<<<<
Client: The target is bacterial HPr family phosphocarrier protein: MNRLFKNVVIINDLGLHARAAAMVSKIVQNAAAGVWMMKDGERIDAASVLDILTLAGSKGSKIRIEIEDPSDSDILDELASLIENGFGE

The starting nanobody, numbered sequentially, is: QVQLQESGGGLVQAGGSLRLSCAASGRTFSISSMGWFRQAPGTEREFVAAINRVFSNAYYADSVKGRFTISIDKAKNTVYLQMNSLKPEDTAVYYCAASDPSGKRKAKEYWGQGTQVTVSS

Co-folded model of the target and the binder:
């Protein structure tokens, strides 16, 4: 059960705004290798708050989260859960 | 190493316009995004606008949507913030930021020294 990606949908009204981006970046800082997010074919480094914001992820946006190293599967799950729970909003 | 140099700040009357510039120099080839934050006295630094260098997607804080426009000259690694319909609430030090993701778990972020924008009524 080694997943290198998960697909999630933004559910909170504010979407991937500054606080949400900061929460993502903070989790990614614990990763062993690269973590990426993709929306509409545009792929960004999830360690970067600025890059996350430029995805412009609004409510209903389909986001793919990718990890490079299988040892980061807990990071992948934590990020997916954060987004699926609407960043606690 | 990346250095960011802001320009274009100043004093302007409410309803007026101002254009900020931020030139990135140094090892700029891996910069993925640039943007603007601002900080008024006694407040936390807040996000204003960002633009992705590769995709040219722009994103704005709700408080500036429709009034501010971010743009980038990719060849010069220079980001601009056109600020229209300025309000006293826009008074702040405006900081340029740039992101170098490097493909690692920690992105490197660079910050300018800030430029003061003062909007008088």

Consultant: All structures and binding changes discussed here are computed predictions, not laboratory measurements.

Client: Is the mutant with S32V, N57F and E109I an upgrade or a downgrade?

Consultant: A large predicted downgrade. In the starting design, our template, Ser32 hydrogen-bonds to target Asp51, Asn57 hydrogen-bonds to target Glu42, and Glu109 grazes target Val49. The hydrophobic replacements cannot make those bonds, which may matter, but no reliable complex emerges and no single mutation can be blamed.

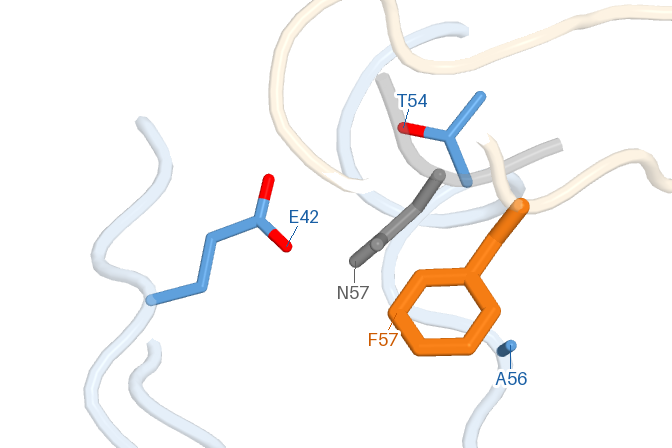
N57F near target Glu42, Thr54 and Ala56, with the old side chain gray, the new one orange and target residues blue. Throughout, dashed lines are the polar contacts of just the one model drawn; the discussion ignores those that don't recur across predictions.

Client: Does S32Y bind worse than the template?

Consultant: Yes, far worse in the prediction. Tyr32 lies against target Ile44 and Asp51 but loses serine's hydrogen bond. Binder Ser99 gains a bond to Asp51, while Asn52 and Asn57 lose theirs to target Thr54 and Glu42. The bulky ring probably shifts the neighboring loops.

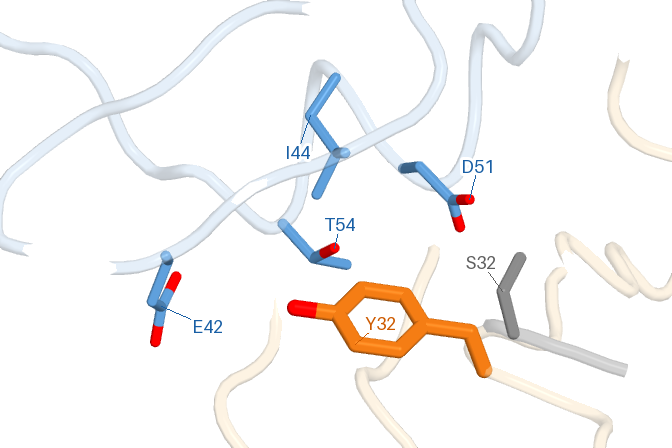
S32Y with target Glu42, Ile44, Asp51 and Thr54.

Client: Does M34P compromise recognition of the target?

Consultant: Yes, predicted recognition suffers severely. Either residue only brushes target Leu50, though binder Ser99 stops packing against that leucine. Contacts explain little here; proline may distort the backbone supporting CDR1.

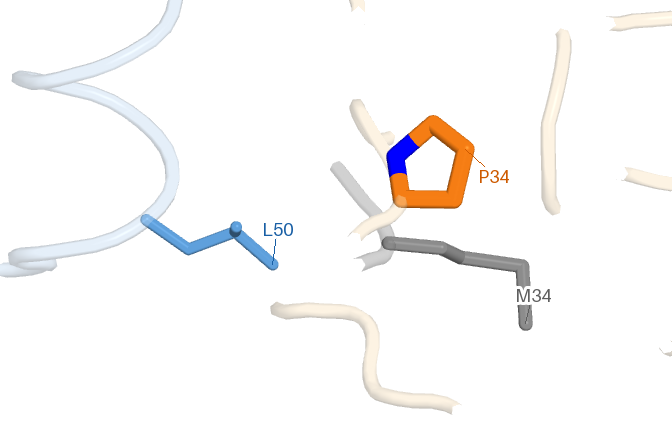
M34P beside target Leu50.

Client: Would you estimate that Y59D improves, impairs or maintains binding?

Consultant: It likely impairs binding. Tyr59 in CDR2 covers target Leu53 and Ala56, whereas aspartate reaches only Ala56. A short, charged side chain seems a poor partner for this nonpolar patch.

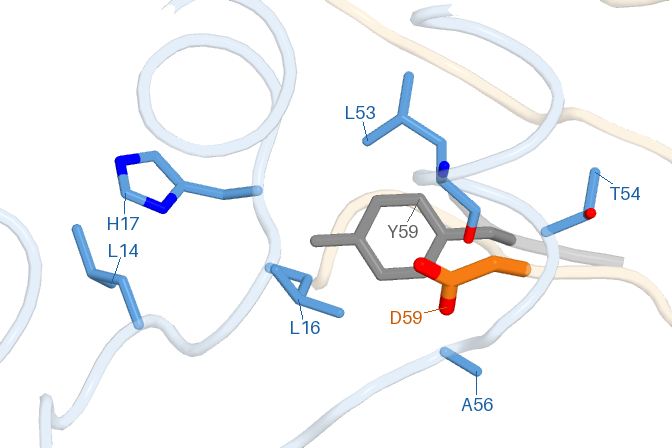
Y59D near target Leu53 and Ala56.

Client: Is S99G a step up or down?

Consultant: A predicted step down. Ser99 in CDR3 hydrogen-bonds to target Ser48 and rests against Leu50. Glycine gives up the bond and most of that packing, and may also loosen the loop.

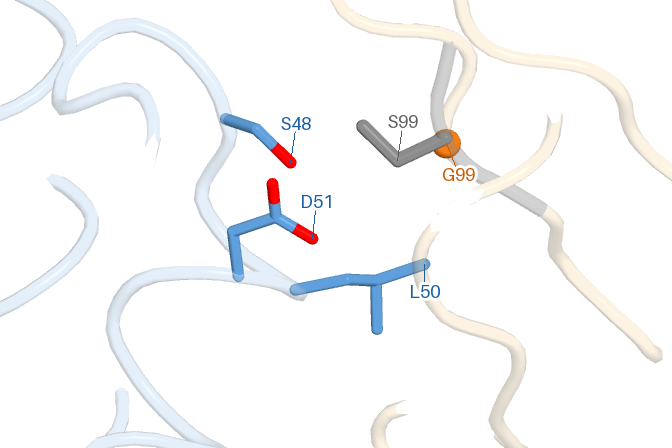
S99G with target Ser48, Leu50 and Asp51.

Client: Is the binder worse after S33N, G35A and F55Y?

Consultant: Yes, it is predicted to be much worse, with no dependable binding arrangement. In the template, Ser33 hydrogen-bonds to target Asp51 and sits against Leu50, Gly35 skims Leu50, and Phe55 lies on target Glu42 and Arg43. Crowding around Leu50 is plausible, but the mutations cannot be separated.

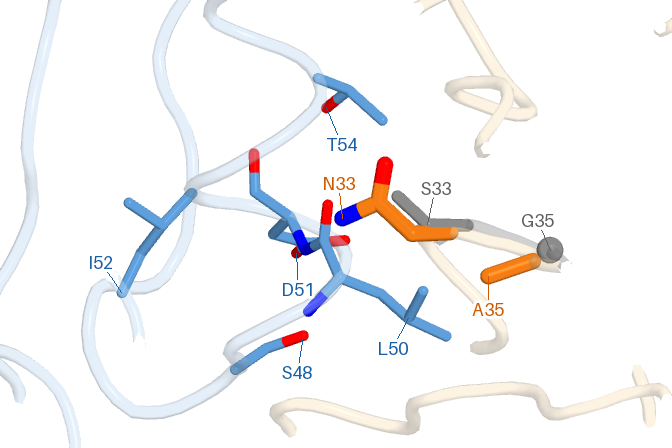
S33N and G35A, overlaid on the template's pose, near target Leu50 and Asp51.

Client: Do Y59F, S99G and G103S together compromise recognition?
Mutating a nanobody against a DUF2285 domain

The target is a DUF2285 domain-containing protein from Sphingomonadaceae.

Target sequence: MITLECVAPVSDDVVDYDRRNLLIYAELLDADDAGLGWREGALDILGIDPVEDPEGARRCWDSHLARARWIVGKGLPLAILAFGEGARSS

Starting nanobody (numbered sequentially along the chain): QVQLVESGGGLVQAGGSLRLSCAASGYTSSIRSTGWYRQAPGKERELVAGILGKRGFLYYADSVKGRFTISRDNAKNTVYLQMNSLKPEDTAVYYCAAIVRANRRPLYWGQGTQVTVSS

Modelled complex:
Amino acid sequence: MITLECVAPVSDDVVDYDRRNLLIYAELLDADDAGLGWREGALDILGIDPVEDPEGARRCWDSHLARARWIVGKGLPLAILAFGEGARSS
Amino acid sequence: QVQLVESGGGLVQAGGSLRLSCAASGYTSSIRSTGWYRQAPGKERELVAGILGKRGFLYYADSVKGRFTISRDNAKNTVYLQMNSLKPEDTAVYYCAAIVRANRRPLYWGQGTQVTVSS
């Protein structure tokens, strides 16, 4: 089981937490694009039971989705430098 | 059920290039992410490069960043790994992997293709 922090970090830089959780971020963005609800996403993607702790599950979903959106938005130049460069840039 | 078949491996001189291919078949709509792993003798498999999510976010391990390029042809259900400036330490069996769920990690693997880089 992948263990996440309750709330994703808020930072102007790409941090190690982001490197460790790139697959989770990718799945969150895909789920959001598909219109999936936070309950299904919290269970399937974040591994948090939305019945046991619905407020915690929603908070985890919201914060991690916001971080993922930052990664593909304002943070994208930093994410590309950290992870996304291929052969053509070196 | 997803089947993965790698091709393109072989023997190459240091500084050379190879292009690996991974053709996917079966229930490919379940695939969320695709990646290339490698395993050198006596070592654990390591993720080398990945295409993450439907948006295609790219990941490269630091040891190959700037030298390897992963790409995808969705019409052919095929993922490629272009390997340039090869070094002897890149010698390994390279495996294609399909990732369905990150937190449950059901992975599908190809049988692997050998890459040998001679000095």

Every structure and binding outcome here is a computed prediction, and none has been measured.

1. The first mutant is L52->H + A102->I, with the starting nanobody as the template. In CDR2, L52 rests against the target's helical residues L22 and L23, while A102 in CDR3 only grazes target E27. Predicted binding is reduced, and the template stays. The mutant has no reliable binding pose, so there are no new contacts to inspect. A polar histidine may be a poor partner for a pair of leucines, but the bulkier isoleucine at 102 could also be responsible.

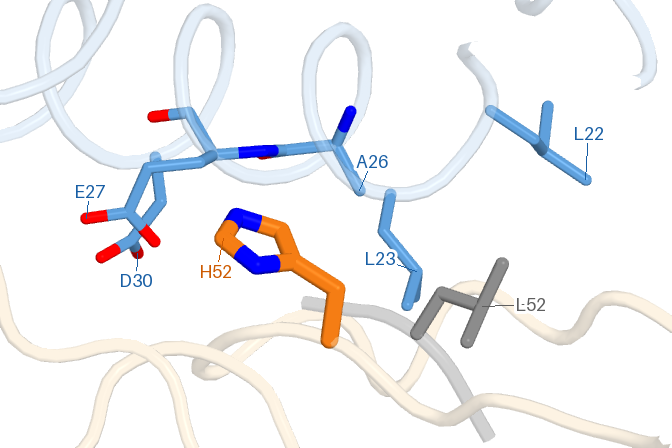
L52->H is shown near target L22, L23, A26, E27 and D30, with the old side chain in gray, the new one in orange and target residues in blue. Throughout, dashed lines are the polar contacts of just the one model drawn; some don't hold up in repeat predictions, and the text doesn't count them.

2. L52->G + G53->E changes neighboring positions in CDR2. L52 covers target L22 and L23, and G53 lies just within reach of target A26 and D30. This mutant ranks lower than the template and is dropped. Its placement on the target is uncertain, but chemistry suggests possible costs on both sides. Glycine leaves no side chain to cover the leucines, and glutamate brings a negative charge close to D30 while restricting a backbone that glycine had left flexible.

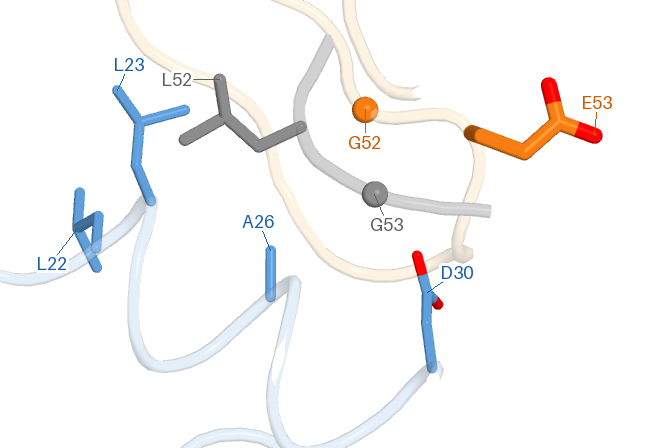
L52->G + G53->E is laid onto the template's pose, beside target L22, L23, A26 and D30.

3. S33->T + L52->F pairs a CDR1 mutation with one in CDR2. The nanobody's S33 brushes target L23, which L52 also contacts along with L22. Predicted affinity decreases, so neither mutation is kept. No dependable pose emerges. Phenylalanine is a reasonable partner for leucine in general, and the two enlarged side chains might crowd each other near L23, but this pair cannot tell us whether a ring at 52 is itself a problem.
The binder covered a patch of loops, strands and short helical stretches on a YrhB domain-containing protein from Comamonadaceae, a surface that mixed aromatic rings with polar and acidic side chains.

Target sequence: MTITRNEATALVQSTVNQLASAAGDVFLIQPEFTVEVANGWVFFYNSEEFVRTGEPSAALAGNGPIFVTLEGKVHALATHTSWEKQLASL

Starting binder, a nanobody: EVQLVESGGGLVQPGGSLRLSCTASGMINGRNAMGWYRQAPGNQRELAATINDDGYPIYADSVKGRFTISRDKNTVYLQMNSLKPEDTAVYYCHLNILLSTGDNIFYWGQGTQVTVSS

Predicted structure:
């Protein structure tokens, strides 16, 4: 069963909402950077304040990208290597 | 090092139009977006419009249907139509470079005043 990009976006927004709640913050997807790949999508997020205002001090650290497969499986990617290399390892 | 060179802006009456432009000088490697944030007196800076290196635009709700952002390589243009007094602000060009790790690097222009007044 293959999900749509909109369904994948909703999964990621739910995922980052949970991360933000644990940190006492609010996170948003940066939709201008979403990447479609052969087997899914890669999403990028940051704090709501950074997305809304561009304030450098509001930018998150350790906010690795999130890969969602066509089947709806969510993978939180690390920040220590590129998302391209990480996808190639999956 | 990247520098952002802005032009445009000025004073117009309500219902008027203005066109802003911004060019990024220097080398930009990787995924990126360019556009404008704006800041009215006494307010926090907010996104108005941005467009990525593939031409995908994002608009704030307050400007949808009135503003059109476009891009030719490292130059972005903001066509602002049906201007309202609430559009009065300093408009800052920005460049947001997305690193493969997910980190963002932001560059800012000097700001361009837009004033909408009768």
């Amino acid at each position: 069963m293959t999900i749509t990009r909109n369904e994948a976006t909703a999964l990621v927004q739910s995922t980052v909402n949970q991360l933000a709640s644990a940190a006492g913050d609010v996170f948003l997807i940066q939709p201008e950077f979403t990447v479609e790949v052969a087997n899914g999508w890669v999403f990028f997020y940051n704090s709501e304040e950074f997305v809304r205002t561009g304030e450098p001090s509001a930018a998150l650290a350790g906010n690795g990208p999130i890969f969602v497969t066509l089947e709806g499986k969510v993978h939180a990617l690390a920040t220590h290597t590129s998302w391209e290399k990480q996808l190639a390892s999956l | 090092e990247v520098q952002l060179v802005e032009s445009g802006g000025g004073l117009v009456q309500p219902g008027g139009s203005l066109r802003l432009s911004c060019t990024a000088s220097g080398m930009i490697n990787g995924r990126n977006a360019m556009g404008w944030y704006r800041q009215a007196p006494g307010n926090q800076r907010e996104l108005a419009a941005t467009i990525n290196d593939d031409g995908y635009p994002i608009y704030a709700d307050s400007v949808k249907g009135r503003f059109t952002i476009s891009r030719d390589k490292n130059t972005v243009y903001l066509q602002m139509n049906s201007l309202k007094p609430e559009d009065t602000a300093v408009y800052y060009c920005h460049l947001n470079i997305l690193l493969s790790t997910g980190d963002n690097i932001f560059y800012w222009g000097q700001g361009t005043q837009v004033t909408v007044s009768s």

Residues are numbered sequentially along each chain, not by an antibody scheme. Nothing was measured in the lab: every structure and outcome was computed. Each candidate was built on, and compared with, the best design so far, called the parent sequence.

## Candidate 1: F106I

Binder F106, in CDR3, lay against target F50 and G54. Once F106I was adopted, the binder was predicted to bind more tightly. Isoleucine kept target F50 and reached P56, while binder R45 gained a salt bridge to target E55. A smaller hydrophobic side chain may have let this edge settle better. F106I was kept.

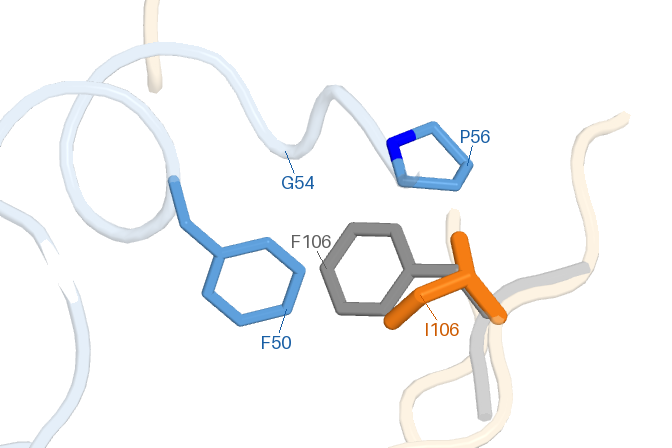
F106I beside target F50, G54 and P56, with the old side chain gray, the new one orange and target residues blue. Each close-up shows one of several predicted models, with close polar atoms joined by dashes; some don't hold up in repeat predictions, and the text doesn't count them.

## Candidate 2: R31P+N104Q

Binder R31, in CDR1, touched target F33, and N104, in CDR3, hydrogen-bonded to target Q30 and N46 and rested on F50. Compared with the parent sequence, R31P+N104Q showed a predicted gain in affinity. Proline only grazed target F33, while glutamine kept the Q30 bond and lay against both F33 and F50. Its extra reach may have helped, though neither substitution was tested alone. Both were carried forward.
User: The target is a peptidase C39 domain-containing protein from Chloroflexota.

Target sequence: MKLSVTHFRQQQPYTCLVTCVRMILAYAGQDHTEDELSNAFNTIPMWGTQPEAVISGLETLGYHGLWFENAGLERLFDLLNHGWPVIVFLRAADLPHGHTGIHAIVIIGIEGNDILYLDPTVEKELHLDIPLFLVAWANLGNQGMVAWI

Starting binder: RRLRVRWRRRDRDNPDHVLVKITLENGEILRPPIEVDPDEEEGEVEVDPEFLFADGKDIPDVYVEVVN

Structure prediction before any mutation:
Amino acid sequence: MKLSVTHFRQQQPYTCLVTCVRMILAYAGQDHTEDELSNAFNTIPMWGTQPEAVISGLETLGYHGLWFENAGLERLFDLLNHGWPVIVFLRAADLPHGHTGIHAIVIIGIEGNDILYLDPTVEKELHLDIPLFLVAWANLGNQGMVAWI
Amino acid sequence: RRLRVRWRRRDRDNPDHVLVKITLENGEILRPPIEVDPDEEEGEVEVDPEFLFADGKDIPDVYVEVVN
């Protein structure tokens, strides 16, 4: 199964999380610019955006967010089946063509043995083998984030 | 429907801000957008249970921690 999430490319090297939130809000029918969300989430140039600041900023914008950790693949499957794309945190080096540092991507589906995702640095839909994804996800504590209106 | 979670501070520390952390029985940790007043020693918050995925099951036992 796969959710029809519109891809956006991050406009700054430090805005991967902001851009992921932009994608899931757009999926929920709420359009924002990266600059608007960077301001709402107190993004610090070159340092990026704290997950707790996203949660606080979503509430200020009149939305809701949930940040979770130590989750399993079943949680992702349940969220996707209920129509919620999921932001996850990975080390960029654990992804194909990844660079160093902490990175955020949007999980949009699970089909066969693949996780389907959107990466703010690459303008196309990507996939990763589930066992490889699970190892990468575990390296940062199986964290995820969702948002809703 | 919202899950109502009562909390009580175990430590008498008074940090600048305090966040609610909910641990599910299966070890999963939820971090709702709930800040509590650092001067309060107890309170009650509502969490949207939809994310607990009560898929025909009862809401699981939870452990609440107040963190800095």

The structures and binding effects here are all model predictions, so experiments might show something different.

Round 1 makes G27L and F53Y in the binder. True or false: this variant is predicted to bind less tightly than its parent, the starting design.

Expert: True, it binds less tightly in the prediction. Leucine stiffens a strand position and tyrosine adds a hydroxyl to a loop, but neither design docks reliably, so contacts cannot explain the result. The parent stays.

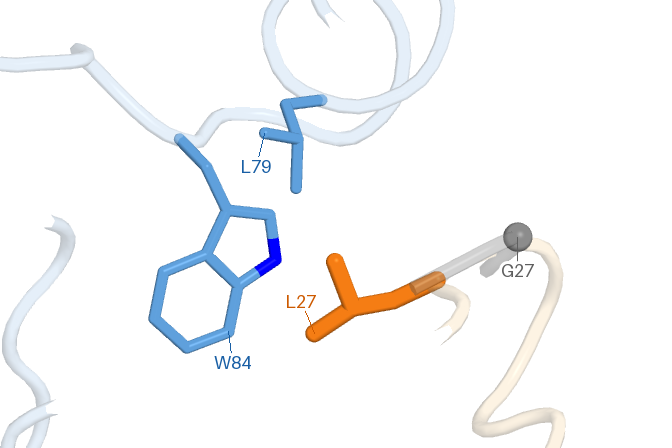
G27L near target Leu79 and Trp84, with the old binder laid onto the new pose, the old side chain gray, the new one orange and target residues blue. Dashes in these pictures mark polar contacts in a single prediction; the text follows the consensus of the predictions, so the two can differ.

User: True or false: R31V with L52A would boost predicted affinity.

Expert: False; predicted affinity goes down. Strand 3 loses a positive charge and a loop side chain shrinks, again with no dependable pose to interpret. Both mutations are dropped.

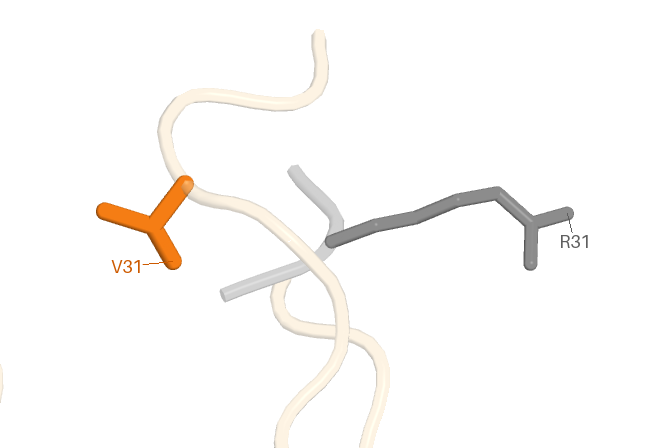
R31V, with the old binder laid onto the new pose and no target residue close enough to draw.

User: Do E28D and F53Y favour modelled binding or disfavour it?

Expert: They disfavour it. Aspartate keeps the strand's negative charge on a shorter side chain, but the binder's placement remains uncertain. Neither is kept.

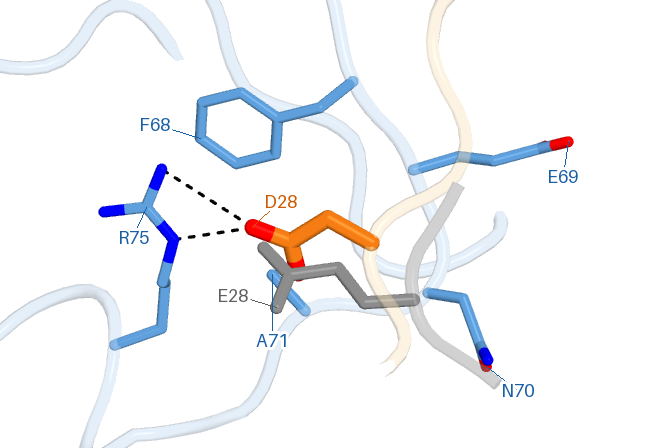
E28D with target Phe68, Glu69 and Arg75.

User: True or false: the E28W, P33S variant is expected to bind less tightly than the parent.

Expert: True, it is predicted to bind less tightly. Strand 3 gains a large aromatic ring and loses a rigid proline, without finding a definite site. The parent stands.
>>>>
### Work task
Retype exactly the lines above, from the one with "Consultant: All structures" through the one with "Consultant: A large", inclusive.

### Answer to this problem
Consultant: All structures and binding changes discussed here are computed predictions, not laboratory measurements.

Client: Is the mutant with S32V, N57F and E109I an upgrade or a downgrade?

Consultant: A large predicted downgrade. In the starting design, our template, Ser32 hydrogen-bonds to target Asp51, Asn57 hydrogen-bonds to target Glu42, and Glu109 grazes target Val49. The hydrophobic replacements cannot make those bonds, which may matter, but no reliable complex emerges and no single mutation can be blamed.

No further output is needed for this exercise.